Es curioso cómo los rituales del mundo real encuentran su cauce en el digital: ni bien ingresé a la fiesta me puse a buscar a mi novia entre la gente, como quien se apretuja a la espera de atisbar ese pelo que tan bien se conoce pero, aunque no la encontré –tenía su cámara apagada–, me dio gusto toparme con algunos amigos y encontrarlos sanos y expectantes como yo.
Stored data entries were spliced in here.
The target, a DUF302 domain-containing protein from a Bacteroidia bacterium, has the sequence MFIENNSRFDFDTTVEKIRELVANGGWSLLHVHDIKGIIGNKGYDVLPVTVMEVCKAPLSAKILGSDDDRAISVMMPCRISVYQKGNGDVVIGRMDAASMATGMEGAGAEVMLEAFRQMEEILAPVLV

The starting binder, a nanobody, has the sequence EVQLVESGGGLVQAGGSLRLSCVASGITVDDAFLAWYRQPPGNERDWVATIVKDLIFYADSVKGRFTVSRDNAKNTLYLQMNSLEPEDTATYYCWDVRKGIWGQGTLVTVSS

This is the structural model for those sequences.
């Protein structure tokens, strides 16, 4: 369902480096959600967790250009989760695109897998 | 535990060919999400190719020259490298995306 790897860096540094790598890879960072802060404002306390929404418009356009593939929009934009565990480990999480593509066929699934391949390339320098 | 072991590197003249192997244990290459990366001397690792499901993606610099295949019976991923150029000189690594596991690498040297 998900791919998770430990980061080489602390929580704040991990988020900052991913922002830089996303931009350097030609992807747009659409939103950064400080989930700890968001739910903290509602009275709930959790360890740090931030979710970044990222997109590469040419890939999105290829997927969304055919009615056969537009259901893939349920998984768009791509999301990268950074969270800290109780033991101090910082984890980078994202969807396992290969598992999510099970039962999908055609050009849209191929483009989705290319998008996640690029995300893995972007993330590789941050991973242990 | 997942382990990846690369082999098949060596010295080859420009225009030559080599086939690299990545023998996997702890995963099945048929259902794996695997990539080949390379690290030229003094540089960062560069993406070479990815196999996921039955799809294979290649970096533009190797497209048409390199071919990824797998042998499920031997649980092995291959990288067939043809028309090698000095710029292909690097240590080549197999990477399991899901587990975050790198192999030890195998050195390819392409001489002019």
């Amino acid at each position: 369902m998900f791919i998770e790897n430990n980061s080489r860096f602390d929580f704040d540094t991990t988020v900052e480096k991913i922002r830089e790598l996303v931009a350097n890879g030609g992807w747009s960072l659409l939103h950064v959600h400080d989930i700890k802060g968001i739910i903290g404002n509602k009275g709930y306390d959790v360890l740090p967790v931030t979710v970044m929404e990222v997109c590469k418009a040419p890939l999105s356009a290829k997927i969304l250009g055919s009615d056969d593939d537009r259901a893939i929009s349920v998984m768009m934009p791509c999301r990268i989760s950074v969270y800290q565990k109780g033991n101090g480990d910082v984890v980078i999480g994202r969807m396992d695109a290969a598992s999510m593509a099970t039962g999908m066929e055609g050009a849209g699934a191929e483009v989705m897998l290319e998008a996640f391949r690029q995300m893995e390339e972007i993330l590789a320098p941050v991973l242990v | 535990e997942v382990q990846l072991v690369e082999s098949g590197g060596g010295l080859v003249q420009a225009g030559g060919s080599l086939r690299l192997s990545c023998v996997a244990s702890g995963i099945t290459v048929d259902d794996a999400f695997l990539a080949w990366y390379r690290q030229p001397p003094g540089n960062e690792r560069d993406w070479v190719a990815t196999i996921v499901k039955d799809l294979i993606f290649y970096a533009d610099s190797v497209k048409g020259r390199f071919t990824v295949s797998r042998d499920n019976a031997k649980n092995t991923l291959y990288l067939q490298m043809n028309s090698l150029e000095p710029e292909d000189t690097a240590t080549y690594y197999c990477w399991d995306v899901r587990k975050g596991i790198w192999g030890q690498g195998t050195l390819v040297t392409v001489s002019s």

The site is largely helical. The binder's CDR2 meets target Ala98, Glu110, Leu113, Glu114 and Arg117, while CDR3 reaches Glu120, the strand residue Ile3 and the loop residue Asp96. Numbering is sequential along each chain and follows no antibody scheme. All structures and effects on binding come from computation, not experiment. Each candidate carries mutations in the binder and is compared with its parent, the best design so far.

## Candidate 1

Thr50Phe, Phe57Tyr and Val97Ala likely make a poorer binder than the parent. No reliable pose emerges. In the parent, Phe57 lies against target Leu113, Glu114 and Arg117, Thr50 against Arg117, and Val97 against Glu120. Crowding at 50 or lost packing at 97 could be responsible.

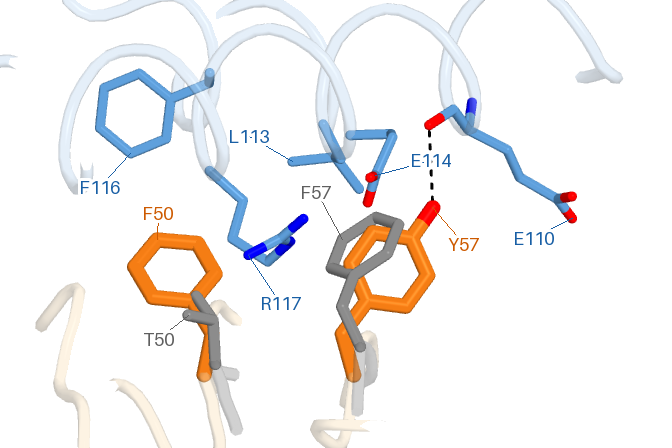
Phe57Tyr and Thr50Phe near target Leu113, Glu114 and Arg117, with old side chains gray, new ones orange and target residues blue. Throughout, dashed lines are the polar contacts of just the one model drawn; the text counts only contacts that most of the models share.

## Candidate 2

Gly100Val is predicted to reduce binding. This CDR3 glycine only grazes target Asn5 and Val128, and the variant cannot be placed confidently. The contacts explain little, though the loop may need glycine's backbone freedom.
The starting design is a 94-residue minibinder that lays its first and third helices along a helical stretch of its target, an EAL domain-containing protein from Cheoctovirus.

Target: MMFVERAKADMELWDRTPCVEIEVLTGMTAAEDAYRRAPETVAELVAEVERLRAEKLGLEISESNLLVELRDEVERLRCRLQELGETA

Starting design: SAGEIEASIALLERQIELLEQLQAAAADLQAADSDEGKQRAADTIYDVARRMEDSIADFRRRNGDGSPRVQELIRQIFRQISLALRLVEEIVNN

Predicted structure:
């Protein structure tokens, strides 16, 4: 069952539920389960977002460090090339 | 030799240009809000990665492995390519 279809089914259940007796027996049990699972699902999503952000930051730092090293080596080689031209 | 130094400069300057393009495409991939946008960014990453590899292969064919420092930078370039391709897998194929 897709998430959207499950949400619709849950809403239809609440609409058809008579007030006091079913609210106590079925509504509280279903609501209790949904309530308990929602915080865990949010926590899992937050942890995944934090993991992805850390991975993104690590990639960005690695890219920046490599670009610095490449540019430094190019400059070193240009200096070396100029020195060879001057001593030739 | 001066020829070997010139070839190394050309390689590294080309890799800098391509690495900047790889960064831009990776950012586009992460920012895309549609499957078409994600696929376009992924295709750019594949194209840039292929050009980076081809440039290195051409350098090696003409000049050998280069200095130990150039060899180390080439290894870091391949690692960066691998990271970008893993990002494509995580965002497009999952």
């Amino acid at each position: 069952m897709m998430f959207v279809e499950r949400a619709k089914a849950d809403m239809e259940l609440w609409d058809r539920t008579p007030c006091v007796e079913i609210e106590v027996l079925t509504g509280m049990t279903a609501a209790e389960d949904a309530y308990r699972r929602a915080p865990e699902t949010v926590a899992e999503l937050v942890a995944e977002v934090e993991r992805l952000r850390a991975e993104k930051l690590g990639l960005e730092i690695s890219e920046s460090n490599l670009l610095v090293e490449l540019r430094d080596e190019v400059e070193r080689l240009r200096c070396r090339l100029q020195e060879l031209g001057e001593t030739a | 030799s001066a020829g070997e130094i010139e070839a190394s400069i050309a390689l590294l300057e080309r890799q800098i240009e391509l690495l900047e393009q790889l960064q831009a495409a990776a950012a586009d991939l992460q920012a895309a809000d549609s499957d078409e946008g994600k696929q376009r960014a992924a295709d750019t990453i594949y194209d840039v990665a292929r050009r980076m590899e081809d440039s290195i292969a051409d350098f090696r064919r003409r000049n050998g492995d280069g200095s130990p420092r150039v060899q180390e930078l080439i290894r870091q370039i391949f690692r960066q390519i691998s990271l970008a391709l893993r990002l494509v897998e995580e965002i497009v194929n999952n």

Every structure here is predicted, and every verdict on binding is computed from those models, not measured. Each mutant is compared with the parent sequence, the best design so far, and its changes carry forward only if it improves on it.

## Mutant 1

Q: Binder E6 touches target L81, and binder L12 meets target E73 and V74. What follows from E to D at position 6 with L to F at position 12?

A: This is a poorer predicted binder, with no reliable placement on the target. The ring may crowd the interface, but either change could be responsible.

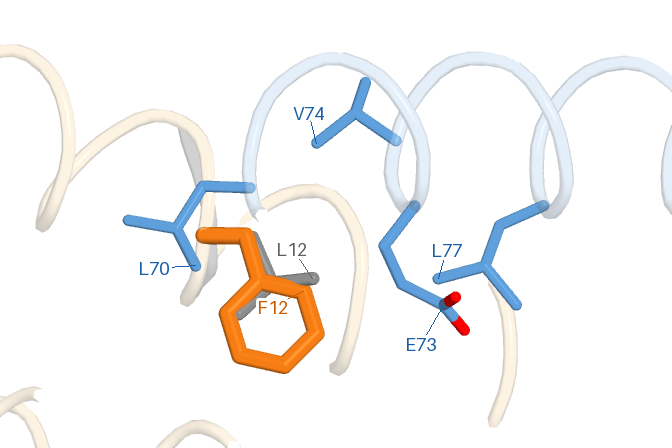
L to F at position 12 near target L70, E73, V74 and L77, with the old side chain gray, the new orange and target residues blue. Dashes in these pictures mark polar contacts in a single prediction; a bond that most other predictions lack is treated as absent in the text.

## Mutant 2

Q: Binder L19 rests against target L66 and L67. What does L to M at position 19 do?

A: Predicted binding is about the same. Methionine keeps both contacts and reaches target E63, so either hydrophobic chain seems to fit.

El pico llegó con el brindis: un discurso breve de los anfitriones y centenares de vasos elevándose en marea. Pero así como no la pasé solo virtualmente, tampoco lo hice físicamente: al notarme divertido ante mi computadora, mis hijas no tardaron en acercarse curiosas y se quedaron conmigo. Nuestra sala fue mostrada a las demás salas; nuestra relación fue mostrada ante las demás relaciones y, luego de la última canción –una balada de Juan Gabriel que es una buena contraseña de despedida–, mis hijas y yo nos pusimos a conversar y a comer, como cuando se acude a una sanguchería luego de una juerga de valía. No recuerdo si desperté con resaca, pero sí lo hice con una reflexión: el mundo pospandemia modificará ciertas conductas, pero no lo esencial. Si hay algo que nos ha elevado de las llanuras africanas a las naves espaciales tripuladas –y a nuestro propio riesgo de sostenibilidad– es nuestro sentido de colaboración a nivel de clan y nuestra capacidad de coordinación con otros clanes. Debajo del iceberg de nuestros modales subyace el primate social que jamás dejaremos de ser. Los latinoeuropeos se seguirán besando las mejillas a pesar de que su territorio alguna vez fue diezmado por la peste negra, así como todos volvimos a hacer el amor sin el trauma del sida.
Cuando vuelvan las fiestas compactadoras y nos hagan olvidar que el mundo estuvo confinado, esta fiesta virtual será un curioso recuerdo.